Тем временем Юнг упорно не хотел посвящать Фрейда в детали своей работы и в письмах уходил от вопросов о ней. Впервые он решил раскрыть карты осенью 1911 года, на уже упоминавшемся Веймарском конгрессе. В своем докладе он рассказал о наблюдениях за рядом своих пациентов-шизофреников, а также «провидцев» (в наши дни мы бы назвали их экстрасенсами или просто людьми с паранормальными способностями). В ходе изучения их фантазий Юнг, по его словам, обнаружил, что все они в той или иной степени могут быть сведены к мотивам, встречающимся в мифах разных народов. Отсюда он сделал вывод, что существуют некие универсальные мифологические мотивы, которые, проникая в бессознательное людей, делаясь частью их психики, могут в итоге определить характер психопатических явлений, от которых они страдают. «Таким образом, — констатировал Юнг, — при шизофрении пациент страдает от воспоминаний человечества», то есть, по сути дела, перефразировал Фрейда, заменив личные воспоминания на память всего человечества.
Как уже говорилось, у Фрейда были сходные идеи, и потому даже когда первая часть очерка Юнга «Трансформации и символы либидо» вышла в свет, он не увидел в нем ничего, что противоречило бы классическому психоанализу. Лишь когда Эмма Юнг в письмах Фрейду рассказала, что Юнг опасается того, как Фрейд воспринял его очерк, отец психоанализа насторожился, перечитал «Трансформации…» более внимательно и попытался выяснить у Юнга, куда же тот «гнёт» во второй части очерка.
В ноябре Юнг наконец признался, что во второй части он подходит «к фундаментальному обсуждению теории либидо» и… собирается расширить это понятие. Для Фрейда эти слова прозвучали как удар грома: либидо как всеобъемлющее сексуальное желание было базовым понятием психоанализа, и любое изменение этой трактовки означало осквернение святая святых.

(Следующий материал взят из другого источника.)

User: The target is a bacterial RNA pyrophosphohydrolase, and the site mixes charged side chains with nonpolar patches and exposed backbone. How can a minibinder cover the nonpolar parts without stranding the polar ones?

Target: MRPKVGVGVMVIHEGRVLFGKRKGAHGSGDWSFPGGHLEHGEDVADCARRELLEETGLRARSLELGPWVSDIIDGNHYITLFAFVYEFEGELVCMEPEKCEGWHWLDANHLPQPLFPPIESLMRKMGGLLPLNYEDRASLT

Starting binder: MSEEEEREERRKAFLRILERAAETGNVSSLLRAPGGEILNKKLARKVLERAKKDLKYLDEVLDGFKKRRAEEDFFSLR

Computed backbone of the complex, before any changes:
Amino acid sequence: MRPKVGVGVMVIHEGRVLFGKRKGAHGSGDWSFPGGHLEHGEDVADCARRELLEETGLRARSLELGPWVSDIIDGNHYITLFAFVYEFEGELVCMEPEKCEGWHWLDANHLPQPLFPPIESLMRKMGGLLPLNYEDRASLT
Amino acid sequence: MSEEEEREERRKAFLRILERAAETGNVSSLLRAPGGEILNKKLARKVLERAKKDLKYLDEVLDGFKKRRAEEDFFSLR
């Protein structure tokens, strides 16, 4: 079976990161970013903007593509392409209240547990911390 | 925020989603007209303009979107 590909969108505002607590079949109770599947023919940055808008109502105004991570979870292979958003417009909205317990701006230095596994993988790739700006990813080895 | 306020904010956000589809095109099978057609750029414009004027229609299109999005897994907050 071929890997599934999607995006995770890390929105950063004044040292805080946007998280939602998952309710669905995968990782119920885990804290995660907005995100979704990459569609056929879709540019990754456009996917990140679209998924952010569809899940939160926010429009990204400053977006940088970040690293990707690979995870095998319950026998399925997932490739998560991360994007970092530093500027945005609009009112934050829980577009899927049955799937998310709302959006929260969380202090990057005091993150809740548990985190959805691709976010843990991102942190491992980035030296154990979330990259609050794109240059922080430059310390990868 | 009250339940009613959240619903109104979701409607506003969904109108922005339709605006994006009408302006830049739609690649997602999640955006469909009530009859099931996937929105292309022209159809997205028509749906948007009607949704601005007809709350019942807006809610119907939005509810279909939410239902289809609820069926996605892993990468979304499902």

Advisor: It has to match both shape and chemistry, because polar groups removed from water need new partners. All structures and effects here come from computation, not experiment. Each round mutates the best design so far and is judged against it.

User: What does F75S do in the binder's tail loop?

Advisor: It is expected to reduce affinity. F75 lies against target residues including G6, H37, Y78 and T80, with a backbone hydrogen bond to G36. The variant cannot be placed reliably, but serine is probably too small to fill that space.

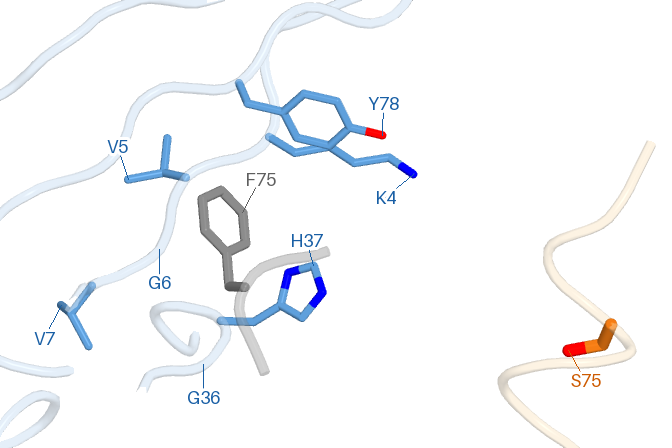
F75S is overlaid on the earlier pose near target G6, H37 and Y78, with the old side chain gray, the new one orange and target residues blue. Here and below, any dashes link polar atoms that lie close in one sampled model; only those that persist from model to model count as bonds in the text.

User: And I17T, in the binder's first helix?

Словно предчувствуя возможный поворот событий, Фрейд пишет статью о библейской эпохе, проявляя неожиданный интерес к истории христианства. Точнее, к одному ее эпизоду: созданию апостолом Павлом общины в Эфесе, которая затем предала его и попала под влияние апостола Иоанна. Посыл был ясен, особенно если учесть, что Юнг вырос в семье пастора и был и без Фрейда хорошо знаком с этой историей. Но Юнг уже сделал выбор. В своих лекциях он уже начал подвергать сомнению всеобъемлющий характер сексуальности, а также высказывал скептицизм по поводу существования детской сексуальности и эдипова комплекса — одних из базовых положений теории Фрейда. Он понимает, что Фрейд считает его еретиком, но пишет ему, что он таков по самой своей натуре: он бы никогда не примкнул к Фрейду, если бы в его крови изначально «не было ереси».